What the exercise asks. Lines below starting with the line with "The surface this" and going on through the line with "Folding the sequences" must be output exactly; the rest of the records must be left out.

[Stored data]
● ● ● ●
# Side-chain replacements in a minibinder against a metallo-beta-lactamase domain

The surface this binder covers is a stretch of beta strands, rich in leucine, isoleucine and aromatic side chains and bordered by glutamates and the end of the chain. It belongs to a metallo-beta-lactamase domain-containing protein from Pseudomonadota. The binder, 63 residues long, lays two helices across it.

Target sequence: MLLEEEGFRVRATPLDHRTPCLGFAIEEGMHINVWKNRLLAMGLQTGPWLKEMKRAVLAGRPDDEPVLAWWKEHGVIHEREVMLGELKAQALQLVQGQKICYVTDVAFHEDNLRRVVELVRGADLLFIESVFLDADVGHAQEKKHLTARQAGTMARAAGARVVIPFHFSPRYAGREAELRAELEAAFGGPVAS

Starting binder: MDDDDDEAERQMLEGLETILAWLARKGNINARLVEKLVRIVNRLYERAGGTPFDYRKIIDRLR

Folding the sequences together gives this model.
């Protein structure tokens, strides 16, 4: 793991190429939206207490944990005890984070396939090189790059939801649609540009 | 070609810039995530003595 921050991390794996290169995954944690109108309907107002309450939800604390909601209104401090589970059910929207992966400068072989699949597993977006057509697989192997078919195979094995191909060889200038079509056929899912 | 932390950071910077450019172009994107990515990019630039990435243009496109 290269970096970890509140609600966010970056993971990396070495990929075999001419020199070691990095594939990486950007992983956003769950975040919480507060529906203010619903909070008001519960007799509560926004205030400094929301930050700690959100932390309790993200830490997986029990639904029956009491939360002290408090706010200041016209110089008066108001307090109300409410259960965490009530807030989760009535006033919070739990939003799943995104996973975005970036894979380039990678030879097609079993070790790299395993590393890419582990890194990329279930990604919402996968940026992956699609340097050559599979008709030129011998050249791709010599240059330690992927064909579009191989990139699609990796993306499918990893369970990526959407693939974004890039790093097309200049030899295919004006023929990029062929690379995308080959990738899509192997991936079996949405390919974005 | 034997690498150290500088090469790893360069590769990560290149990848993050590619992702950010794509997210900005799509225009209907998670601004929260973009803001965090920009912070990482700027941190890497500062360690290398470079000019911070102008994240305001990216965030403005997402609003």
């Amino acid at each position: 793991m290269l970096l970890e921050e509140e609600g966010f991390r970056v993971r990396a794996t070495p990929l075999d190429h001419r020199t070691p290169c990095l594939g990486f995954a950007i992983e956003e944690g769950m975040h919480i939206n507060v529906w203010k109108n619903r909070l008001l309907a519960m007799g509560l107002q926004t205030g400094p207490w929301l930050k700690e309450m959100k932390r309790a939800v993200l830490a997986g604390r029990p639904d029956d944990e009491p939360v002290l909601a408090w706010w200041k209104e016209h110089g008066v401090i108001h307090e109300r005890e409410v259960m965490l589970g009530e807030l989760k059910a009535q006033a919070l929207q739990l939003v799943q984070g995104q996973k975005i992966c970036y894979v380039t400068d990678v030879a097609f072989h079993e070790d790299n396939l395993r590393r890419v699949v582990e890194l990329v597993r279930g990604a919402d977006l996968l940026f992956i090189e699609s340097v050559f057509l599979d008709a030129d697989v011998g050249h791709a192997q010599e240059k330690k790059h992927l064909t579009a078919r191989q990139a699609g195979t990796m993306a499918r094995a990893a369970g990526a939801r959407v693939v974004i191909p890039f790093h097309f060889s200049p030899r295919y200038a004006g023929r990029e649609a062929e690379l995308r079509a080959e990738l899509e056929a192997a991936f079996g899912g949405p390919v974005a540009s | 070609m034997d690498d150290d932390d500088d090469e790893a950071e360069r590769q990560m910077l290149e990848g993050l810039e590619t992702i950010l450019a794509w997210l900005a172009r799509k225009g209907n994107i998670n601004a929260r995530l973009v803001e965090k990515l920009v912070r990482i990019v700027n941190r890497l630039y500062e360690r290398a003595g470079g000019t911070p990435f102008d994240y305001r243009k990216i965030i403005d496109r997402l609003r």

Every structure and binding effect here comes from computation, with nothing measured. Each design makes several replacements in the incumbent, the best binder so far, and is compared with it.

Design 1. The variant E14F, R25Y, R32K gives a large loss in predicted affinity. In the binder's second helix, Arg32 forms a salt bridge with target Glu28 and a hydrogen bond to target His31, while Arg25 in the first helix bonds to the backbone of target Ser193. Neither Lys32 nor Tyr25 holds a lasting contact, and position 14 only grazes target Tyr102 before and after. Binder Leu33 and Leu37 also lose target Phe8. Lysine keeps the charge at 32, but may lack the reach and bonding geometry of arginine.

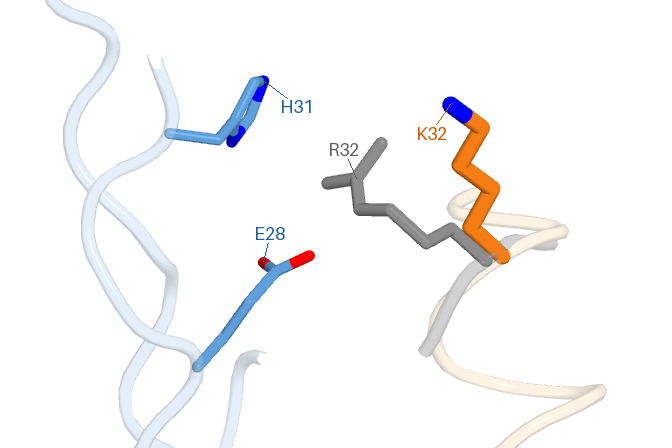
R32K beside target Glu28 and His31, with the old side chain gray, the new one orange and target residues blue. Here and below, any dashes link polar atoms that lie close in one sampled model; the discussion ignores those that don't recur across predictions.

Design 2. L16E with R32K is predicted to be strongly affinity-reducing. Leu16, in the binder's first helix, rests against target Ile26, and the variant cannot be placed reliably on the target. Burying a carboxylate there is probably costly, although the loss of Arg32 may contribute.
● ● ● ●
Exercise output.
The surface this binder covers is a stretch of beta strands, rich in leucine, isoleucine and aromatic side chains and bordered by glutamates and the end of the chain. It belongs to a metallo-beta-lactamase domain-containing protein from Pseudomonadota. The binder, 63 residues long, lays two helices across it.

Target sequence: MLLEEEGFRVRATPLDHRTPCLGFAIEEGMHINVWKNRLLAMGLQTGPWLKEMKRAVLAGRPDDEPVLAWWKEHGVIHEREVMLGELKAQALQLVQGQKICYVTDVAFHEDNLRRVVELVRGADLLFIESVFLDADVGHAQEKKHLTARQAGTMARAAGARVVIPFHFSPRYAGREAELRAELEAAFGGPVAS

Starting binder: MDDDDDEAERQMLEGLETILAWLARKGNINARLVEKLVRIVNRLYERAGGTPFDYRKIIDRLR

Folding the sequences together gives this model.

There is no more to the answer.